Marketing Your Restaurant: Part II

Aug. 16, 2005 | by Paul Barron
"Marketing from 30,000 feet." Flying high with a marketing plan that is simple to use.

In our last Marketing segment, we looked at the concept of trial and frequency to explain the change in the number of user occasions. In this segment, we will explore the concepts you can implement to 'drive the bus' and create an urgency in your customers to return and experience your restaurant on a more frequent basis.

First, remember the concept of increasing the number of user occasions from 1.7 to 2.1 user occasions per month? By now, most managers with whom I work have put pencil to paper, computed the average check size, and determined what an increase of .4 visits per month per customer times average guest check would mean to their top line sales, and computed the bottom line impact. Don't forget how additional visits can stimulate trial of new products and incent employees to suggestively sell higher-priced products.

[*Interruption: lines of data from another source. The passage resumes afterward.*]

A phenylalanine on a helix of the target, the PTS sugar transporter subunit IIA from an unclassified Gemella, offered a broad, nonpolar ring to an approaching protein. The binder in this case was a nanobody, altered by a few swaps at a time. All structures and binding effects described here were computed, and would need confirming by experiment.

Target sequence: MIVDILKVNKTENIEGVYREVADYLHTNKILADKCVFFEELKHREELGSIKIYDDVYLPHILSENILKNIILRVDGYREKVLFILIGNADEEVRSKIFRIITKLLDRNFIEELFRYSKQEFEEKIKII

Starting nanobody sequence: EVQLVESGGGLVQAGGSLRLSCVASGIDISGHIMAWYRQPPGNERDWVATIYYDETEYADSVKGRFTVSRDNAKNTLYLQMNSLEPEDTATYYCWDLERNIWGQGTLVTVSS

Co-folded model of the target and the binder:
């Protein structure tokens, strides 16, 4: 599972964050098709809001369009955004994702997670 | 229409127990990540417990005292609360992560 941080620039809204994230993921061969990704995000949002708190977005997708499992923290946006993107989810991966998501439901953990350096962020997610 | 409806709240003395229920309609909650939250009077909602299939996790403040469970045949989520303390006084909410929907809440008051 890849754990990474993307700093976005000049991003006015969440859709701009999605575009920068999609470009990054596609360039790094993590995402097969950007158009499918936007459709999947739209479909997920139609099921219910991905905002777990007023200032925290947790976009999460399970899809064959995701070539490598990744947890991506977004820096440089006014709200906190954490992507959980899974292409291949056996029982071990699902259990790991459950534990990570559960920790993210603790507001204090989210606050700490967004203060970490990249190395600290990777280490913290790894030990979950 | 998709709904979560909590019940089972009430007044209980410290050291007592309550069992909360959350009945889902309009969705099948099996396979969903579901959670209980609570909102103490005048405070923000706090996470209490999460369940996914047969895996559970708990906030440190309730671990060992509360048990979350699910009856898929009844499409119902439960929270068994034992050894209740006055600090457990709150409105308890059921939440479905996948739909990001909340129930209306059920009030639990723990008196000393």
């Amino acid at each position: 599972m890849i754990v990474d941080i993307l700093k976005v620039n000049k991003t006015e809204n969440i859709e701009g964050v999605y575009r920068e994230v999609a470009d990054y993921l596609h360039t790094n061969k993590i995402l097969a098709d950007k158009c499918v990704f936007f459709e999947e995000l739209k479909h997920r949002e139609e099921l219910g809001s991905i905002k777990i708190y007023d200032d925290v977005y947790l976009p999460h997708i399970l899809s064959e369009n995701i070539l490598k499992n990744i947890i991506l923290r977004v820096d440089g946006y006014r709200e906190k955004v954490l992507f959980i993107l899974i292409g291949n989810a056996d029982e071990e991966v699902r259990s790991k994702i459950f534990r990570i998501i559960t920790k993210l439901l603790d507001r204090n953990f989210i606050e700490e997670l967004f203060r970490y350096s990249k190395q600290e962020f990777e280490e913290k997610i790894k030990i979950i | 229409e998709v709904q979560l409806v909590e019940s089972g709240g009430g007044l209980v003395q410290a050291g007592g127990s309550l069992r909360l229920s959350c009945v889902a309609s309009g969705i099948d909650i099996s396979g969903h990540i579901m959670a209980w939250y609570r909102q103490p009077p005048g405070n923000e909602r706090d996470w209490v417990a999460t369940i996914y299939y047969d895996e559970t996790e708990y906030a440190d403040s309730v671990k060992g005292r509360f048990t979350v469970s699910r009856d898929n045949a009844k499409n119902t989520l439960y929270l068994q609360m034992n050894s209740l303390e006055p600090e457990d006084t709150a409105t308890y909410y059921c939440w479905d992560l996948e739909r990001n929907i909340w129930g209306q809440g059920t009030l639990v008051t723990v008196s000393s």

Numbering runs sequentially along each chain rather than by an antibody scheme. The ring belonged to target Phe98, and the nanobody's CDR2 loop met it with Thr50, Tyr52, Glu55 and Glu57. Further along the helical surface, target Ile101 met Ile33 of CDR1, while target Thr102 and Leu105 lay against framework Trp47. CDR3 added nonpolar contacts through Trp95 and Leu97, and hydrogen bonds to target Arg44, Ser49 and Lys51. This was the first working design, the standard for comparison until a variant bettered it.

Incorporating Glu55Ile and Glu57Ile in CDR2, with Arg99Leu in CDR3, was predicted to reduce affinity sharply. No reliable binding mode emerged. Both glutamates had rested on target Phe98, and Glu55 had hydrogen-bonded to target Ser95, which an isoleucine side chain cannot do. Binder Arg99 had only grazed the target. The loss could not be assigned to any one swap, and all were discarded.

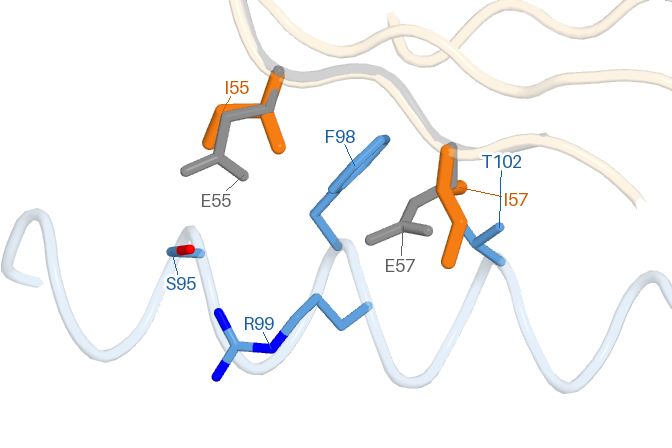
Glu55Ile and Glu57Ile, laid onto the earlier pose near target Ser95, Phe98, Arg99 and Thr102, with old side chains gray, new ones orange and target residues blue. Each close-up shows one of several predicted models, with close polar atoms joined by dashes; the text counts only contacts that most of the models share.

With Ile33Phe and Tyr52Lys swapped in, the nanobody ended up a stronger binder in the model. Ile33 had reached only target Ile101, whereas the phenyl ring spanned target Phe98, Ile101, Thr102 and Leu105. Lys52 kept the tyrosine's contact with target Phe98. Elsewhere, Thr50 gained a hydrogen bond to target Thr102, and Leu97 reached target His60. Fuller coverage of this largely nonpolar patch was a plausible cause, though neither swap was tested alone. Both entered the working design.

That got your attention, didn't it?

What types of promotions are "frequency-builders" and how can you implement them in your restaurant?

First and foremost—prior to making any decisions about WHAT promotion to run, you must first ask yourself how well you know your customer. If you don't understand your target audience, you'll never run the most effective or efficient promotion.

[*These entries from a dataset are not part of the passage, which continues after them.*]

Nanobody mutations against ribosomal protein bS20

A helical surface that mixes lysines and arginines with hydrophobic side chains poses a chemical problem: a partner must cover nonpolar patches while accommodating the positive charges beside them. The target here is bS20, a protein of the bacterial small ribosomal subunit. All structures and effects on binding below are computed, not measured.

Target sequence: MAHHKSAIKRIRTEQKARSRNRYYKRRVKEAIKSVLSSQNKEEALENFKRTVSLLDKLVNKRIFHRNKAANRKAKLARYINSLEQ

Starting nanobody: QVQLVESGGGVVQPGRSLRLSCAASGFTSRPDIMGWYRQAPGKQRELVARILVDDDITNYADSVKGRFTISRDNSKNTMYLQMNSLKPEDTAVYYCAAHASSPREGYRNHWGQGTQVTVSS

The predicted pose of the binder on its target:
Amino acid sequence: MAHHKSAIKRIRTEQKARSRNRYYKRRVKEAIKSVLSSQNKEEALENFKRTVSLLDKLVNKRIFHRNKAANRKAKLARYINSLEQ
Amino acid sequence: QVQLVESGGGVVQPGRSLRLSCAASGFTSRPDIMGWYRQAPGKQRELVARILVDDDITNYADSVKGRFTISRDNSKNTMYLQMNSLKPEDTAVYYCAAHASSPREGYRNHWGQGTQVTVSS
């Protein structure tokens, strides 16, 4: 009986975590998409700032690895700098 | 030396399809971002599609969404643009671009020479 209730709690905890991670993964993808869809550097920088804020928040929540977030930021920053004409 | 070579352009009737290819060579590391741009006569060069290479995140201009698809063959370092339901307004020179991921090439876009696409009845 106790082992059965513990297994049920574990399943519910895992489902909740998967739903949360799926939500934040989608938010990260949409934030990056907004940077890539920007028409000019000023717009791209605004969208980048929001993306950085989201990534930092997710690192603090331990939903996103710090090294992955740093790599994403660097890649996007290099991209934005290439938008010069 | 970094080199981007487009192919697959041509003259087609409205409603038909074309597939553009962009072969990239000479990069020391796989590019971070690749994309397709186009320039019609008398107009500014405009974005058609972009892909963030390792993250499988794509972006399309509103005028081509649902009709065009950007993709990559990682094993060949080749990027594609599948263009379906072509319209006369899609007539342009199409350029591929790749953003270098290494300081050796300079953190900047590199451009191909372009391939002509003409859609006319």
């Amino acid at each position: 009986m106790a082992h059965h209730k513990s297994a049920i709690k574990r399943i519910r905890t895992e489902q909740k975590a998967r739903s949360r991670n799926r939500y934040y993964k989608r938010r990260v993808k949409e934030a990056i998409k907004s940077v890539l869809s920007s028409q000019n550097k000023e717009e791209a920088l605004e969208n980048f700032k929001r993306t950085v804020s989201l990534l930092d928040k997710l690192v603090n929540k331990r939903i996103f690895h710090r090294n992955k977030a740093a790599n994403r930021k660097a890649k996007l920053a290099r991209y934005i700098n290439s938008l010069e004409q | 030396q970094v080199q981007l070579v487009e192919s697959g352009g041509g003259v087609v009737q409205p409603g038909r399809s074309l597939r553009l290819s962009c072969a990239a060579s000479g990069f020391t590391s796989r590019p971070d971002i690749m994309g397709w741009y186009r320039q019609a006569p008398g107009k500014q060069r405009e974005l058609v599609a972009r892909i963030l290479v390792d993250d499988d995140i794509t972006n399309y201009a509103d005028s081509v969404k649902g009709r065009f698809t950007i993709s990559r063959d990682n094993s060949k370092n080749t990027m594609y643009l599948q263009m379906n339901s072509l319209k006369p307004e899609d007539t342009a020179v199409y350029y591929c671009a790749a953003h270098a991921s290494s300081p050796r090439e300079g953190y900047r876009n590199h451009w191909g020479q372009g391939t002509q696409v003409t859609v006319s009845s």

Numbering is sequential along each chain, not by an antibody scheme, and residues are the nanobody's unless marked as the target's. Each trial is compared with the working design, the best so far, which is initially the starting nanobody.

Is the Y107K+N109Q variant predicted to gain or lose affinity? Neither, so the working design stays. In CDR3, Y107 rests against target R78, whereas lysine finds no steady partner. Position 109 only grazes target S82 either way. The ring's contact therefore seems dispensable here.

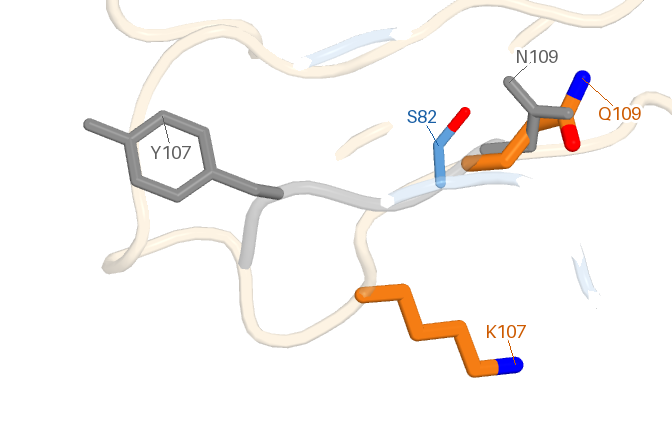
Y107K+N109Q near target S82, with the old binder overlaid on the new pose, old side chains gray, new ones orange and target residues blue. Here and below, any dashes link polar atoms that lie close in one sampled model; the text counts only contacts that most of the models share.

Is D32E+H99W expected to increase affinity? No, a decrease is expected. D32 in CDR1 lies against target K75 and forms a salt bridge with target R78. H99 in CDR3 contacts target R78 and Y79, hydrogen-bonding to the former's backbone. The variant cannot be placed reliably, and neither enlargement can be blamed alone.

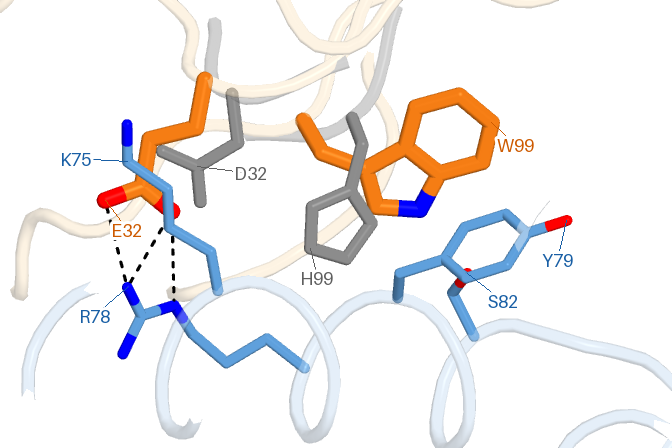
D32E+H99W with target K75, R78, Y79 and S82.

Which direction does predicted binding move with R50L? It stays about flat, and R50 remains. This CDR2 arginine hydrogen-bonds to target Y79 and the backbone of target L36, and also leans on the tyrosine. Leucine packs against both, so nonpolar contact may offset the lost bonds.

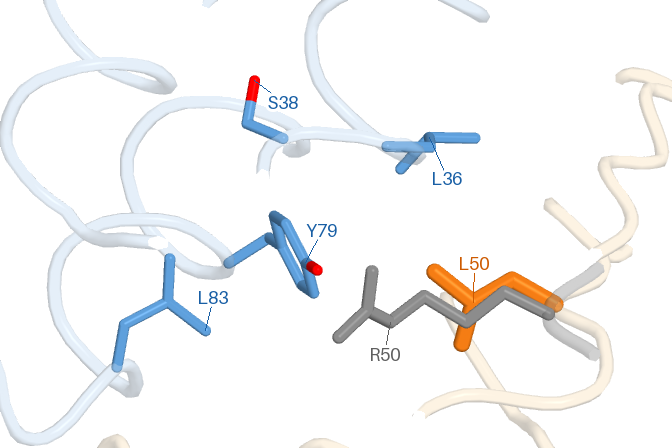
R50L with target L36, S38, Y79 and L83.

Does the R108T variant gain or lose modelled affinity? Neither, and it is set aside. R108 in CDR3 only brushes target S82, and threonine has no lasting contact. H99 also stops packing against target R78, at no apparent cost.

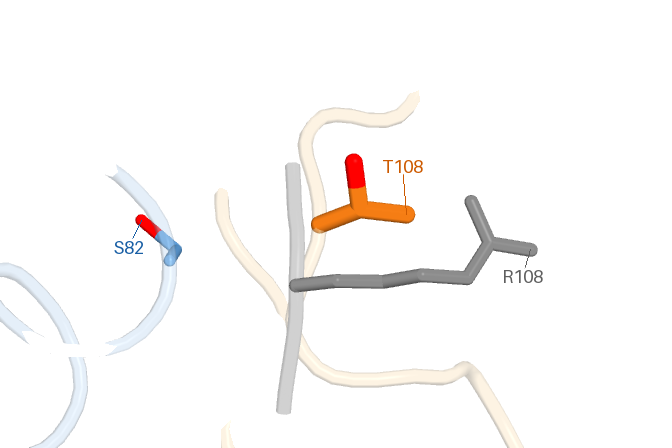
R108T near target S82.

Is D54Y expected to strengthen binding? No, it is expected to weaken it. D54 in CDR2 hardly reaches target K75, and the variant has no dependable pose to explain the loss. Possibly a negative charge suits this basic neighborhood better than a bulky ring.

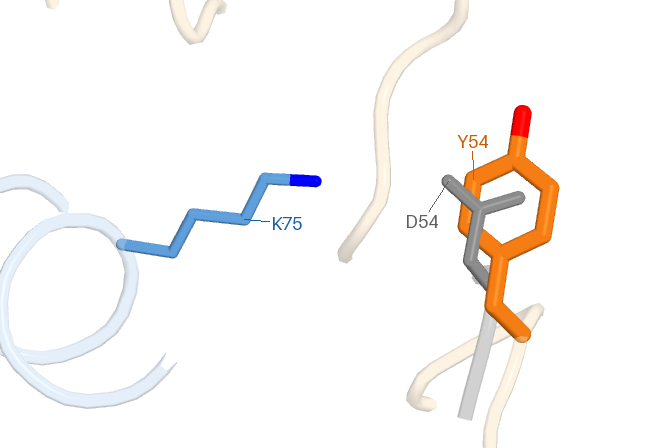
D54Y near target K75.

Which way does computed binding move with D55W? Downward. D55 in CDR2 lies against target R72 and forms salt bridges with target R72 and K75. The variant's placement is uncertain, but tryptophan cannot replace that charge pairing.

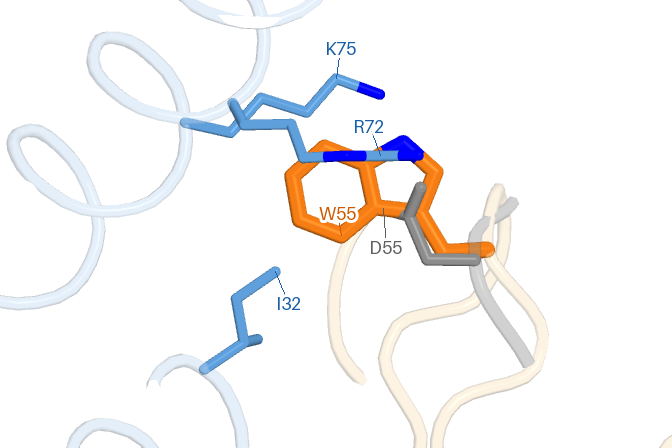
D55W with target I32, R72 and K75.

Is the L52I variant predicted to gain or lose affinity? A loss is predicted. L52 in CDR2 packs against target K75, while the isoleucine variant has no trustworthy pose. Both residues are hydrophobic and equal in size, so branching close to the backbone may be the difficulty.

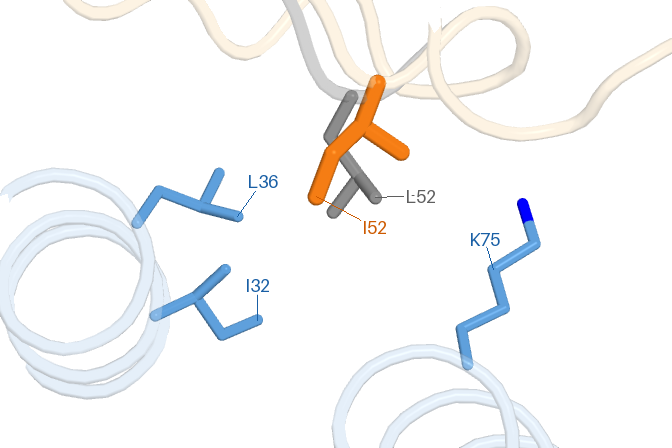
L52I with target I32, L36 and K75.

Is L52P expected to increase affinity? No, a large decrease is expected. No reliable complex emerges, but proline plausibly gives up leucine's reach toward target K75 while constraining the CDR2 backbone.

If you understand the motivations of your customer, it is much easier to develop positive marketing programs which are both effective and cost efficient. If you don't know your customer, it's certainly time that you learned about him/her. Get to know what triggers their visit. Get to know what they think about the inside, the outside, the employees—you, as the manager.

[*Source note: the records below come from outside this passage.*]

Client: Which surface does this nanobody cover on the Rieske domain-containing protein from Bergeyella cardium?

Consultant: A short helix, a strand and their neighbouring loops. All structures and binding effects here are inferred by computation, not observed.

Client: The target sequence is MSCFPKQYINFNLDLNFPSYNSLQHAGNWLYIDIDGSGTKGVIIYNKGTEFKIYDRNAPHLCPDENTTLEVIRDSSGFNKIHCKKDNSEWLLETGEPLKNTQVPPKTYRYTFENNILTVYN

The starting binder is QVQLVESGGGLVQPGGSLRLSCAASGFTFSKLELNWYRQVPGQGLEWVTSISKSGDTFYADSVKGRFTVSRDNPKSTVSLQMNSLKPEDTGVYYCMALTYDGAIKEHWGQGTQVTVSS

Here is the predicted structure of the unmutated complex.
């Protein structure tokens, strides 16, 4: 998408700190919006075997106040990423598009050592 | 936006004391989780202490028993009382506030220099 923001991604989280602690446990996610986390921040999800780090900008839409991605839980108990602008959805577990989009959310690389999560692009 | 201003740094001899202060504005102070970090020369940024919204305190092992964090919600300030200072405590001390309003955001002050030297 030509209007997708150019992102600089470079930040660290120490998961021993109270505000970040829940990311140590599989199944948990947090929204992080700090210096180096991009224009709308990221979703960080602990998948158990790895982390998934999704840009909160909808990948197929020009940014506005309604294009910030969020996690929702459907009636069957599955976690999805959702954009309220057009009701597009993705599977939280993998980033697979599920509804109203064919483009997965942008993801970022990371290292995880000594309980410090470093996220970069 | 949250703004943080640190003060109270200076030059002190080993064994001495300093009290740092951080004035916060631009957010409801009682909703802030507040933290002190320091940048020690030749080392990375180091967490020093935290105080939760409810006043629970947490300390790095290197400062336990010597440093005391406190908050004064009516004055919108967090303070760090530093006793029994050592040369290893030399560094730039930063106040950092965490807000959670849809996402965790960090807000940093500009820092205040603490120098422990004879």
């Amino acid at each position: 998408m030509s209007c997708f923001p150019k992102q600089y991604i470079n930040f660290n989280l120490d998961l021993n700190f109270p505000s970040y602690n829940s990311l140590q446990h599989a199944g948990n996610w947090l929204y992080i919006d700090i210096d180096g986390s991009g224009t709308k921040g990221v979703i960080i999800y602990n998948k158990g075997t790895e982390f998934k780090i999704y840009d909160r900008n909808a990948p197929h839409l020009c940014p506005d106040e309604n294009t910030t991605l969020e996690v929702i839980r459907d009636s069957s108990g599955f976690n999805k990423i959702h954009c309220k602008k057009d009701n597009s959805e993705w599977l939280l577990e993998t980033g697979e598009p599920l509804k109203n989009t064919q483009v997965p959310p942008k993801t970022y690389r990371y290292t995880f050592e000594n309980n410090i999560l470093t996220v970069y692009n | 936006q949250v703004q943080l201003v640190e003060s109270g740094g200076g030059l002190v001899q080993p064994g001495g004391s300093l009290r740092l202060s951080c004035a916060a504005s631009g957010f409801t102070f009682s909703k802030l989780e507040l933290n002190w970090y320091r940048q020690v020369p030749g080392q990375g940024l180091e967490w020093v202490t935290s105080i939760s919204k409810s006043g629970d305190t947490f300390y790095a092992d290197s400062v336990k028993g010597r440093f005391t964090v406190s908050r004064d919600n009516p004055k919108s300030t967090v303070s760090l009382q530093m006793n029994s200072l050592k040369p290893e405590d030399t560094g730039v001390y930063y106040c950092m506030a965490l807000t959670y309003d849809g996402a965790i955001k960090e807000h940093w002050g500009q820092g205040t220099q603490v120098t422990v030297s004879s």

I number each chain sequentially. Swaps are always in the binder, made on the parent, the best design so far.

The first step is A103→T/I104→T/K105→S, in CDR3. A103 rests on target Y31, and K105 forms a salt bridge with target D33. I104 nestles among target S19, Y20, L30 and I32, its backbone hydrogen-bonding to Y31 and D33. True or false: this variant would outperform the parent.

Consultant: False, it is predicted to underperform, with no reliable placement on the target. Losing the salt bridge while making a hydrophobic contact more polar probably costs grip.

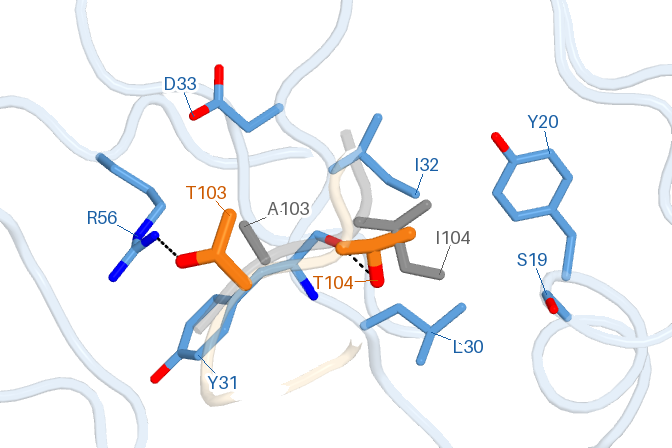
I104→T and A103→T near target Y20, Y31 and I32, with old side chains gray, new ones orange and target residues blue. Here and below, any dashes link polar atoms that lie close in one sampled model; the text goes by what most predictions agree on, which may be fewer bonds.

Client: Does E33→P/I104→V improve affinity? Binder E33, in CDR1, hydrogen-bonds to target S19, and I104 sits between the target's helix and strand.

Understand that the entire customer area—as well as the customer-visible areas—help market your restaurant. Items as small as table tents or table stands, successful color coordination of the seats, the window treatments, the carpet or floor covering, the wall covering, the menu covers, employee uniforms; all of these items have a subconscious effect on your customer, and can impact his decision to return. Items such as the choice of music (what era is reflected by your music—and is it background or foreground?) Even items such as the temperature of the dining area and the smells coming out of the kitchen can intensify the customer experience.

If you have an excellent training program, you will find that your staff can be very effective in bringing customers back again and again. It's no stroke of luck that a customer returns more regularly when he knows the staff on a first name basis, and they greet him cordially--more as a guest than as a customer.

Enough of tactical thinking. Strategically, what can you do to improve the number of user occasions of each of your customers? Strategic planning, as you know, is the mid-to-long term thought process which helps to establish plans and programs encouraging an increase in the number of customer visits.

Great managers think strategically.

My first suggestion to enable you to move from tactical planning to strategic thought is to be certain your employee training program is the best program possible. Find ways to encourage employee retention. Offer in-house incentives to drive tenure and retention rates upward.

My next suggestion is to develop a written plan. Sure, you can do this with a plan in your head, but why not make it simpler on yourself? With a written plan, everyone can participate and everyone will have equity in the program developed. You will have developed a stronger discipline in forcing yourself to commit a plan to paper, and you will set written, tangible goals for your own performance, as well as the performance of your subordinates. Everyone prospers.

The development of a written plan should contain specific goals and objectives. You must understand what you plan to accomplish in order to realize when you and others have attained the targeted goals.

Another aspect of a written marketing plan is the assignment of accountability. If you have primary responsibility for the execution and goal attainment, you should identify others who can assist you in achieving your goals. Use the plan and its execution to generate belief in your leadership, your abilities, and your strength of character.

After you've determined the promotion most appropriate to drive frequency; be it a tie-in, a frequency builder, or a discount promotion based on targeted sales during specific hours, put a plan in place and communicate it to your employees. Be sure to consider the promotion costs, the pricing impact, and the distribution scheme for the promotion—and be sure to include all the costs you will incur in the plan. You can determine the cost of the promotion in terms of the overall numbers of guests it drives into your location relative to a basic sales trend for the previous six weeks to determine the success of the frequency builder.

What if you can't control your marketing environment? External factors such as the impact of a competitor opening for business, the impact of a local industry closing with a subsequent loss of jobs, or the loss of non-competitive but volume-generating business can be devastating to a positive sales program. There is no specific answer that can be given to these scenarios. Each situation will be different and will offer unique opportunities.

In this overview, we've tried to look at marketing from a strategic global perspective. Keep in mind that the key to success in your venture is good communication and goal setting for your peers and subordinates. With good communication, plans can be attained; challenges can be met, and profits can soar!